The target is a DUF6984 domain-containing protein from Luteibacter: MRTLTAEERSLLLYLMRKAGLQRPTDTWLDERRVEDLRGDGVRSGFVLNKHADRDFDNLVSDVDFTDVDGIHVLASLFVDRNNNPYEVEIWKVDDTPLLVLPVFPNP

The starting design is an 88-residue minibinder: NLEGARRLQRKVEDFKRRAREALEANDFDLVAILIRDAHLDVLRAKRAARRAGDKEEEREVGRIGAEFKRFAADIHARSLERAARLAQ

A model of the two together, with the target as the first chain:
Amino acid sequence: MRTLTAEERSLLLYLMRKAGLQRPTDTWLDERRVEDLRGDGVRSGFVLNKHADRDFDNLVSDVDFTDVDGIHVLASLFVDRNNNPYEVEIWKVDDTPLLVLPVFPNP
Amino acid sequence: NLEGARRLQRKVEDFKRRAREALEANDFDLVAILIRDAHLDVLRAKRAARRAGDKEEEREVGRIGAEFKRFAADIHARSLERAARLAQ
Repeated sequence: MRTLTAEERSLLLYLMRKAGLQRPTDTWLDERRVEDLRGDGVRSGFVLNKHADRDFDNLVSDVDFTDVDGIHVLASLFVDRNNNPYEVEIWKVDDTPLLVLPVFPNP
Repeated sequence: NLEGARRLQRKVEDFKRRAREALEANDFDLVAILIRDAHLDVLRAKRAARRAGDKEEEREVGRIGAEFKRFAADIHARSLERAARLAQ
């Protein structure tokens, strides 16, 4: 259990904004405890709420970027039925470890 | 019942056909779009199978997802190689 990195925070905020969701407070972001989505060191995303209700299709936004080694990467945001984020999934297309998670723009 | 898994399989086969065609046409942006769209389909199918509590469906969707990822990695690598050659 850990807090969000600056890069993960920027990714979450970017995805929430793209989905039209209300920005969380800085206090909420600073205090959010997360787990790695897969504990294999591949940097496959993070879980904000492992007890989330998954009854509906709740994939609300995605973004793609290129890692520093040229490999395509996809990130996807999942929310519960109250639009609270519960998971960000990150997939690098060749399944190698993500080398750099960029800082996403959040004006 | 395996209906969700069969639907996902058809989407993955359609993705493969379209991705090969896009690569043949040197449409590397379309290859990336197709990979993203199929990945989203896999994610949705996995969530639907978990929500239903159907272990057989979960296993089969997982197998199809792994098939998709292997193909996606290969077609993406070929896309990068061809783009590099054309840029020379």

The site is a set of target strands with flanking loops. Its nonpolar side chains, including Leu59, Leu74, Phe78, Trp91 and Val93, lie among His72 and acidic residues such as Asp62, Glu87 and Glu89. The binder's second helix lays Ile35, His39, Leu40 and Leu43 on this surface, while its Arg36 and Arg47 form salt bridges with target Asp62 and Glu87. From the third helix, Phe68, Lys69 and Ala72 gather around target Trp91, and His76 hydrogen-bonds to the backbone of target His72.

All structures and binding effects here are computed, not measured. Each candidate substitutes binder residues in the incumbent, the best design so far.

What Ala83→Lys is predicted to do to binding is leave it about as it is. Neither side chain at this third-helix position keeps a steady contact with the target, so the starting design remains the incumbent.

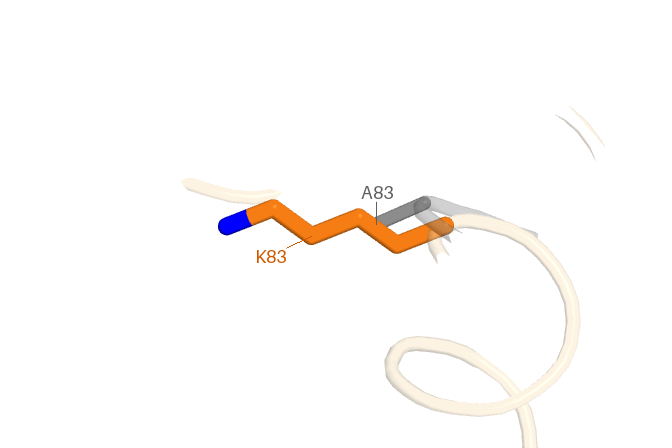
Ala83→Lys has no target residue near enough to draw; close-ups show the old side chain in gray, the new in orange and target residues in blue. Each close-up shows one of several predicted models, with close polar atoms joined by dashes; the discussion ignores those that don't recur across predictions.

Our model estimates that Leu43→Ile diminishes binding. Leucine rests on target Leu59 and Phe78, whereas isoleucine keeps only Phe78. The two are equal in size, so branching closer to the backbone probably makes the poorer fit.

### EXERCISE DIRECTIONS:
How many lines in the data above contain the string "that"? Reply with only the number.

### WRITTEN SOLUTION:
2